A bench of Justice AHM Shamsuddin Chowdhury and Justice Gobinda Chandra issued the order after TCB chairman brigadier general Sarwar Jahan Talukder had submitted a report explaining how much soya bean oil it had imported in last six months and what prices.
The bench directed him to submit to it the report detailing the price of the essential cooking oil in the domestic market between January 1 and November 31, 2010.
The court observed that it had information that TCB imported soybean oil at Tk 60 a litre, on an average, but there was allegation that it was selling it at Tk 90 a litre.
On November 28, 2010, the same bench had directed the authorities to submit a report after hearing a public interest litigation writ petition filed by six Supreme Court lawyers on behalf of Bangladesh Human Rights and Peace for Bangladesh, challenging the government's inaction and failure to check the price of the cooking oil.
The petitioners contended that the authorities had failed in their responsibilities.

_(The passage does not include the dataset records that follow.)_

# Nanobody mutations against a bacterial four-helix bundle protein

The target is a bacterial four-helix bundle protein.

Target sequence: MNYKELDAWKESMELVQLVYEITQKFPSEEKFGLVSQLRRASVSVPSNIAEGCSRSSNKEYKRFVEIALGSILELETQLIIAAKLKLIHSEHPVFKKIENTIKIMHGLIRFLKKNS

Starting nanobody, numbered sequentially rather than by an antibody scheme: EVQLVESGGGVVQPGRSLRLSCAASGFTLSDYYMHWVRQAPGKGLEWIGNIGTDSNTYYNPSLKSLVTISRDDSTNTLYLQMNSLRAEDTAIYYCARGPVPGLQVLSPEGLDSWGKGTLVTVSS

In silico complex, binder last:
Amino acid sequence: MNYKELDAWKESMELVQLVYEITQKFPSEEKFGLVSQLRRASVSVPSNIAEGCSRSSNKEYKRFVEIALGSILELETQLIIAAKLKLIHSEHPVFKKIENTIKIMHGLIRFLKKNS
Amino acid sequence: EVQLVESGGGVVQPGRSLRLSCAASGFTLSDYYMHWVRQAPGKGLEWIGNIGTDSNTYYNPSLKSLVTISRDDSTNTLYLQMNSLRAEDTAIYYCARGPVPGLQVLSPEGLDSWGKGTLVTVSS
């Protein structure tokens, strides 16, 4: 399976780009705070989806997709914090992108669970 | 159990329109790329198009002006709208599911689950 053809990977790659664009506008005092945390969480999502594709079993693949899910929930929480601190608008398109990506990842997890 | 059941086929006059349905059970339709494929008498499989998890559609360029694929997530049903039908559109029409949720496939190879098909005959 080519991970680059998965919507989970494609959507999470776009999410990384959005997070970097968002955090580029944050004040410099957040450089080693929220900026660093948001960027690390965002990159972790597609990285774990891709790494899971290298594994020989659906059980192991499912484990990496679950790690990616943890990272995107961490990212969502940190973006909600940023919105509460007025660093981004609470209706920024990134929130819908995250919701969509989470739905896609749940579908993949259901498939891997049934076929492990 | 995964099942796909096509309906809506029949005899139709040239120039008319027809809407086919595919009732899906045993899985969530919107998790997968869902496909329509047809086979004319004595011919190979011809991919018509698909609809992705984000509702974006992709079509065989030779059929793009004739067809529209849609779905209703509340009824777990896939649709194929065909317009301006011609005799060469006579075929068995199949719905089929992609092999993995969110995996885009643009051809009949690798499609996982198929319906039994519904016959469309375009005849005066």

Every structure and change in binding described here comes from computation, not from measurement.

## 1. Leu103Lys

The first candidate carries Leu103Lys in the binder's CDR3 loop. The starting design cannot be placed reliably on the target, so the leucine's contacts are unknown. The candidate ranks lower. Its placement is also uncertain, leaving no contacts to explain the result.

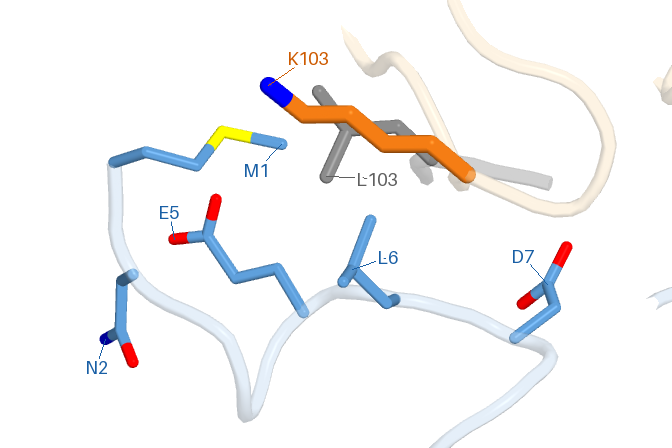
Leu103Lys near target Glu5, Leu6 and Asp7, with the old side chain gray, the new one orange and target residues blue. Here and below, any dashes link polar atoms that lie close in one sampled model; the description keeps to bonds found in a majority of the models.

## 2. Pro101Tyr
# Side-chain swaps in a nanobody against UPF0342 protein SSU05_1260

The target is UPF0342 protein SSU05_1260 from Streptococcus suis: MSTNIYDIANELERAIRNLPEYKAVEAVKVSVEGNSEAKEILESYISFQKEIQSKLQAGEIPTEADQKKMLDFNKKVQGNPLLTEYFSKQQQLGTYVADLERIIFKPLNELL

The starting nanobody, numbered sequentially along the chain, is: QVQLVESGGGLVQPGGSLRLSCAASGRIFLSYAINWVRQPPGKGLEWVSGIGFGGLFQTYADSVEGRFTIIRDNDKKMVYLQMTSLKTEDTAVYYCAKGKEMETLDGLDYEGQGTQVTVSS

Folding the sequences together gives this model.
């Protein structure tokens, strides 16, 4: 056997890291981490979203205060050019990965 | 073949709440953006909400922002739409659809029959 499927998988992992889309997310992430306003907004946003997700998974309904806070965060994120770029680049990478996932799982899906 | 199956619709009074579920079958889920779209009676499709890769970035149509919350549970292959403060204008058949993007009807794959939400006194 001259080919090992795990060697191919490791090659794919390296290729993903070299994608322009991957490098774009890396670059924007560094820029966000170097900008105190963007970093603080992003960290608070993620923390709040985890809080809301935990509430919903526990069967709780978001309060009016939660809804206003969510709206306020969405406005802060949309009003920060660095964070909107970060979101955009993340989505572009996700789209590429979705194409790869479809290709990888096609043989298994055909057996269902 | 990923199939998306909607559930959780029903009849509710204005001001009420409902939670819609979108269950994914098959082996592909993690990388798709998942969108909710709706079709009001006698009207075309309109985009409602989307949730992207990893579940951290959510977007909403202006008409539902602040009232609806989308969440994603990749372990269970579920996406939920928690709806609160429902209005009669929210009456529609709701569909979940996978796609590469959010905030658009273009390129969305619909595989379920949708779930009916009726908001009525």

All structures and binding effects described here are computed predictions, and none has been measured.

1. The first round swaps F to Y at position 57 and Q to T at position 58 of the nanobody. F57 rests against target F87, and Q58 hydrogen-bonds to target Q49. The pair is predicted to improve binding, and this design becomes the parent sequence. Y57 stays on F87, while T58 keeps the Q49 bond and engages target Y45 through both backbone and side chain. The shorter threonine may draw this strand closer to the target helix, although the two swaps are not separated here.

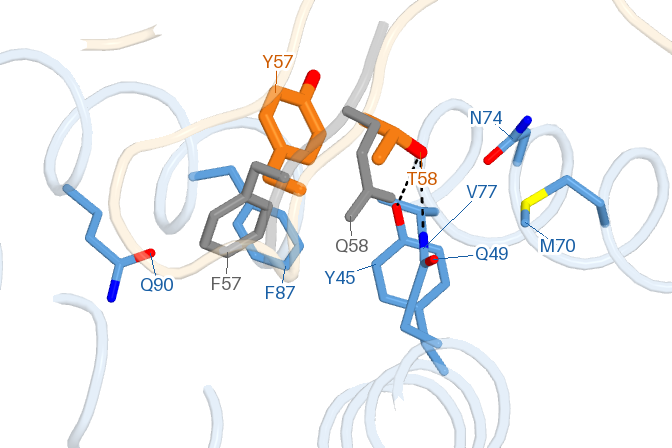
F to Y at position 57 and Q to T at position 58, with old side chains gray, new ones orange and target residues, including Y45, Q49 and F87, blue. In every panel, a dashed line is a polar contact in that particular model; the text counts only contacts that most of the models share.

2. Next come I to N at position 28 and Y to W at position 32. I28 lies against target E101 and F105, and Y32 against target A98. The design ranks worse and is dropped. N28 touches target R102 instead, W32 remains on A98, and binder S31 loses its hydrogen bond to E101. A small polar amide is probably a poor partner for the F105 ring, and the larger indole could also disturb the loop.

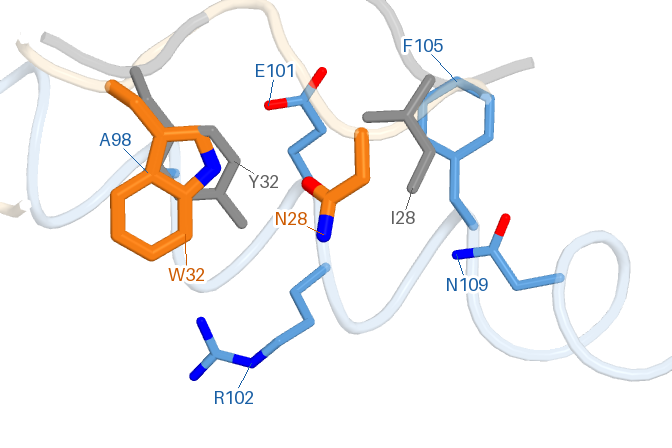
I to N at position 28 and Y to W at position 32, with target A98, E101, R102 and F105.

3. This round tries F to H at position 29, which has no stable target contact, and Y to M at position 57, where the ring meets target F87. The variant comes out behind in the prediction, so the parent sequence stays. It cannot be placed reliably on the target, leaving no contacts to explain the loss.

Their counsel Manzill Murshid pointed out that the officials repeatedly failed to comply with the orders the court had issued last year.
He argued, 'If they had complied with the previous order, unscrupulous traders would not be able create an artificial crisis of supply to increase the price of the essential sweetener by exploiting its demand ahead of Ramadan.
The court asked the authorities to explain, in two weeks, their failure to answer the rule.
It also directed the authorities to explain in two weeks why their inaction and failure to check the soaring soya bean oil price would not be declared illegal.
The authorities failed to comply with another directive issued by the court on August 9, to explain the repeated failure by August 16.
On July 24, the court summoned Trading Corporation of Bangladesh chairman, chief controller of exports and imports, Chittagong Port Authority chairman and the director general of National Consumer Protection to explain on August 9 their failure to check hoarding and cub profiteering on cooking oil and sugar.
On Tuesday they appeared before the court and offered apologies for their failure to comply with the directives.
The court directed them to explain their position in writing on August 16.
Citing newspaper reports, the petitioners' counsel told the court that though sugar disappeared from the market the government could not as yet ensure its steady supply at fair price.
Murshid also told the court that virtually all the grocers had stopped selling sugar in only weeks ago, on the plea that they had no stocks.
The lawyer told the court that the retailers were charging Tk 123 per litre of bottled soybean oil though the government had set its price at Tk 109 a litre.
He also presented a one-litre bottle of soybean oil of Rupchanda Oil Company to drive home his point.
He also pointed out that the prices of the two essential items were set by the government following a decision the commerce ministry had taken at a meeting with sugar and cooking oil refiners.
The petitioners' lawyer contended, 'It is the duty of the controller of imports and exports to protect consumers' rights.